As dilemmas go, this is a big one. As our heroes and heroines visit the zoo one day, the world ends. Earthquakes and Tsunamis wipe out most of the coastal regions of the earth and 3/4s of the earth’s population is wiped out. Instead of taking a holistic view of the carnage and destruction, Chandler gives us a snapshot of 14 individuals caught in an undamaged valley surrounded by newly formed mountains, volcanoes, and more than a few newly released zoo animals. When the bottled water and animal crackers give out, it becomes obvious that no one is coming looking for them.
So what would you do? I can almost guarantee that you wouldn’t handle it as calmly as these folks.
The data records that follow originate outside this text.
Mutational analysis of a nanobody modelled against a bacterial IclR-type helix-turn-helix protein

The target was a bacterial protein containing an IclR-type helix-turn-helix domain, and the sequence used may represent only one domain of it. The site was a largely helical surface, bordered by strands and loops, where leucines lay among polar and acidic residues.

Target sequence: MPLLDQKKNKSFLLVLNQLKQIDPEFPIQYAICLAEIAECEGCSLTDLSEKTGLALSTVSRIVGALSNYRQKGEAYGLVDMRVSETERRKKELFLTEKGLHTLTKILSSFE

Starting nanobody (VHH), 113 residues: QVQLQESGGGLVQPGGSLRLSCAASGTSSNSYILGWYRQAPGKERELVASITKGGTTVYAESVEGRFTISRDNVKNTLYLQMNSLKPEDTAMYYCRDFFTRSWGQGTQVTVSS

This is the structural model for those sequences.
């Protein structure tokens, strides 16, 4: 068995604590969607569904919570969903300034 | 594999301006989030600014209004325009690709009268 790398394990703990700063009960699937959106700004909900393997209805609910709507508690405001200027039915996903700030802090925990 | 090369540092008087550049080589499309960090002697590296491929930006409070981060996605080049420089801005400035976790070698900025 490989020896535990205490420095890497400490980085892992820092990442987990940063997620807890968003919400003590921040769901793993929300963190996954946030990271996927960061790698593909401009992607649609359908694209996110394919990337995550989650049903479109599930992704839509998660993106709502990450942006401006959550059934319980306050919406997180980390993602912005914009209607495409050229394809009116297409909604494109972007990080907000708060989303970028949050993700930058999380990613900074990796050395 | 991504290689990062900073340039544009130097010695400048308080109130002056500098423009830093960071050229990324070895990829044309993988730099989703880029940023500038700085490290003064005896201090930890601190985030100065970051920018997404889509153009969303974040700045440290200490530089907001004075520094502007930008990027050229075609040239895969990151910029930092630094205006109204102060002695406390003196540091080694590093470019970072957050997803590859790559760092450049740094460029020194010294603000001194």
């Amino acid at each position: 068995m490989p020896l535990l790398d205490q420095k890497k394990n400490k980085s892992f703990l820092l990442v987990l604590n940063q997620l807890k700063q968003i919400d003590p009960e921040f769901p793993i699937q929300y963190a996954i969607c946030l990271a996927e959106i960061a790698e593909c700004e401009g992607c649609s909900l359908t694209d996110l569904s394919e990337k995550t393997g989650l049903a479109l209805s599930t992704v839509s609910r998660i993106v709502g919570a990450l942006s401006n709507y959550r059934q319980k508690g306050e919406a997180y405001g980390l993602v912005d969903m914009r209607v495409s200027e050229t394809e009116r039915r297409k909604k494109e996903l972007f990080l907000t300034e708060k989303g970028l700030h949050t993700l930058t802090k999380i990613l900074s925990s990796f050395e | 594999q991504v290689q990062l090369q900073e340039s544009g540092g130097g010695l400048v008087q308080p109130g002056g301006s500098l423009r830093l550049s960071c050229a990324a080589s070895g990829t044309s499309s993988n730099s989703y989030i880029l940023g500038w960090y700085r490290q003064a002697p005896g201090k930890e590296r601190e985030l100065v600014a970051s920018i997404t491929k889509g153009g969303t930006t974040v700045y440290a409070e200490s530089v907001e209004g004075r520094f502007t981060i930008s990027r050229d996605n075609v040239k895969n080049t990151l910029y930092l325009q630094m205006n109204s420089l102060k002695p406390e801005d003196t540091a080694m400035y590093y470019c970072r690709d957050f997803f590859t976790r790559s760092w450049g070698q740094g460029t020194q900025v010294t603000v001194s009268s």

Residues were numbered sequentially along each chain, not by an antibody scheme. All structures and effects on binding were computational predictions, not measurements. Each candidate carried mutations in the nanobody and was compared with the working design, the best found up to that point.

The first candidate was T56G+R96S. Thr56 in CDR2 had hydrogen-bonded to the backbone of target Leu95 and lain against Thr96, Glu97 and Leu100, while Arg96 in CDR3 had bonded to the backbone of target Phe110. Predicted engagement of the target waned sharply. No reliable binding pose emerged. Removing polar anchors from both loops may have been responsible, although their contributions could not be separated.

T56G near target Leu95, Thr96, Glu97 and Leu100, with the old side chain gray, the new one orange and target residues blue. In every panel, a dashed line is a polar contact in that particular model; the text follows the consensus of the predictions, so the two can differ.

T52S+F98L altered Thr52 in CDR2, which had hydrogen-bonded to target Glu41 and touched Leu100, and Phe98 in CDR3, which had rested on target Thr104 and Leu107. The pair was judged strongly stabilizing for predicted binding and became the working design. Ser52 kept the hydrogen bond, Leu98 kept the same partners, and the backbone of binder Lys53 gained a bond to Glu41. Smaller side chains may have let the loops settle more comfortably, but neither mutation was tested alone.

They pitch in, take each setback as it comes, and … well, you’ll have to read the book to find out the ‘and’. There is an undercurrent of new age philosophy that pervades this book, but it’s not overdone. The main characters are Mateo and his 15 year old daughter Veronica, or Violet as she is also known. As we meet more individuals, we have to piece together how they all fit. All is eventually revealed.
Better than the story is the story telling. Chandler’s writing is fluid, smart, and literate. In this short paragraph, a character named Mia leads a group to explore their surroundings:
They moved on, with Mia in the lead. The stainless steel walking stick she employed had been acquired from the wreckage of the snack bar. A distasteful hint of sulphur merged with the pleasant aroma of indigenous foliage to create a unique scent. It had become oddly familiar, this mixture of perfume and poison, stinging the sensitive tissue around their eyes, noses and mouths and irritating their throats. It laced the breeze that snuck in from the northwest, passed over the rocky barriers that formed the perimeter, and then swooped down across the basin they traversed.
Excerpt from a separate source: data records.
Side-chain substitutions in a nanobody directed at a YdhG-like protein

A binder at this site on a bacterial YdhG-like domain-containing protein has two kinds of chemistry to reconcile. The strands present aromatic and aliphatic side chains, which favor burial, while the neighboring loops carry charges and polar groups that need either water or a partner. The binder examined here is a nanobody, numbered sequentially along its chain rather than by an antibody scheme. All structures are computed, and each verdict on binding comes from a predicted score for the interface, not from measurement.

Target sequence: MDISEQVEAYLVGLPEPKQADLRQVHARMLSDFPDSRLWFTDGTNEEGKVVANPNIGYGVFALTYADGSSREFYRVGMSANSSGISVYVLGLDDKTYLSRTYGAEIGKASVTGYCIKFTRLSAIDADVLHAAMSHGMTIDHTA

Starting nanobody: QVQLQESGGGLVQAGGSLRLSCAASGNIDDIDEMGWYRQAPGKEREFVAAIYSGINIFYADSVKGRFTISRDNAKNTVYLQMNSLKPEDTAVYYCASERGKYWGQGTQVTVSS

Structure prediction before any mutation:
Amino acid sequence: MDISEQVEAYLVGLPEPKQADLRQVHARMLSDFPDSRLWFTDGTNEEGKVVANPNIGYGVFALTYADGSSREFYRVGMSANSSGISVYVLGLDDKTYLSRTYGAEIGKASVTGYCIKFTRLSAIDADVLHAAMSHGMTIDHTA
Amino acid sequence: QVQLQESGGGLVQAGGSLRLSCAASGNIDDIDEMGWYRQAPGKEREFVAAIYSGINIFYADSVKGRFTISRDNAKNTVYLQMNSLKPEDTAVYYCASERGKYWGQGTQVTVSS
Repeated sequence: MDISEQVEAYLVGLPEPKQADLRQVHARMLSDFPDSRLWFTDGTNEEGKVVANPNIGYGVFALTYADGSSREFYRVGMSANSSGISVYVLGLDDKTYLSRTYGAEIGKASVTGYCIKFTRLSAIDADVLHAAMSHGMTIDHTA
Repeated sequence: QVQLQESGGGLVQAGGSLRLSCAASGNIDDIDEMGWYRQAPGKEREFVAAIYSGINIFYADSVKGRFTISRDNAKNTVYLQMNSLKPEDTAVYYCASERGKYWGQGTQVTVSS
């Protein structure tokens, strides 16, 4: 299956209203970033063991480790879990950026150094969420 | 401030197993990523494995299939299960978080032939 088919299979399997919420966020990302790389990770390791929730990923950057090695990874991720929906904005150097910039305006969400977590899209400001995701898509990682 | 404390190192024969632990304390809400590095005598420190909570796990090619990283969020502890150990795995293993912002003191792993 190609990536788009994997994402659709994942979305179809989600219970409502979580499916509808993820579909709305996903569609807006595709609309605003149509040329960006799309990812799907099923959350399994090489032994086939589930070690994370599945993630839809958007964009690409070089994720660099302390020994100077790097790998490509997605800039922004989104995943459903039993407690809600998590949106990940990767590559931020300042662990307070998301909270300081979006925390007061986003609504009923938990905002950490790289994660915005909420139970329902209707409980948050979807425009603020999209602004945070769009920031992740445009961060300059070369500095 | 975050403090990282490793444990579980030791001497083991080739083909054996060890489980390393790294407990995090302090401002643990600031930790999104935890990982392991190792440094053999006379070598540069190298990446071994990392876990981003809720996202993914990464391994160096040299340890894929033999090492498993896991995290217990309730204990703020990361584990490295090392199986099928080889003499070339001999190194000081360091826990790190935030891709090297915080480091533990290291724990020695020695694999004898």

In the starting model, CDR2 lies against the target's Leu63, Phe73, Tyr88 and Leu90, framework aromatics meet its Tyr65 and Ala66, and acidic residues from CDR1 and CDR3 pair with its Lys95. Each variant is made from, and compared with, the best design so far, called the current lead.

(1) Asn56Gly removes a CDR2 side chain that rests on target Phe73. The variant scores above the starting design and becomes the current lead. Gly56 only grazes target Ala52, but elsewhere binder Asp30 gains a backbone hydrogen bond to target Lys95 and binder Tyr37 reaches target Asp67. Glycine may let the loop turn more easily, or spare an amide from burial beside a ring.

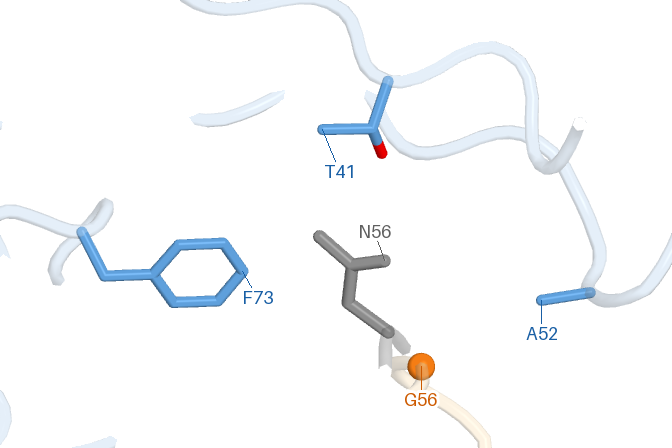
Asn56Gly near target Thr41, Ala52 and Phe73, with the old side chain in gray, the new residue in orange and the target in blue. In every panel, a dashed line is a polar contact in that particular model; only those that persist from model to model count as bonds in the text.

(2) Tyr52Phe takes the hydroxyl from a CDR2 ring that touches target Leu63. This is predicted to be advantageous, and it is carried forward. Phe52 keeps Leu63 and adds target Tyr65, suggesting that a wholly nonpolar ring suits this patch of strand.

I had several pages earmarked to share with you because this phrase or that turn of a word amused or delighted me. This description of aftershocks begins chapter eighteen:
The tremors arrived unannounced, and like a band of oafish trespassers, rudely left chaos in their wake. Obscured behind the sound of the rolling thunder, they caught the huddled survivors off guard, sending them reeling across the concrete floor. While they were flung about the room, the tremors did what they were designed to do. Succinct and purposeful, the seismic waves reshaped the geography, continuing the work initiated by the earlier quakes.
The mechanics of this book are excellent. Often self published books feel raw or a little rough around the edges. This one isn’t like that. Each chapter starts with a quote, be it from Jung or Ayn Rand or Albert Schweitzer. Unlike some books where these quotes feel like an afterthought or distraction, I found myself reading them for hints about the upcoming chapter. The cover looks professional, the editing is impeccable, and even the business cards Chandler stuck in with my copy were well done.
At $17, this book also points out the down side of self publishing. The more pages, the more cost. To produce a substantial work of fiction and to make a couple of dollars from your hard work, the price is high. Still, I Miss Your Purple Hair is worth the price of admission, and I look forward to reading more books from Robert Chandler.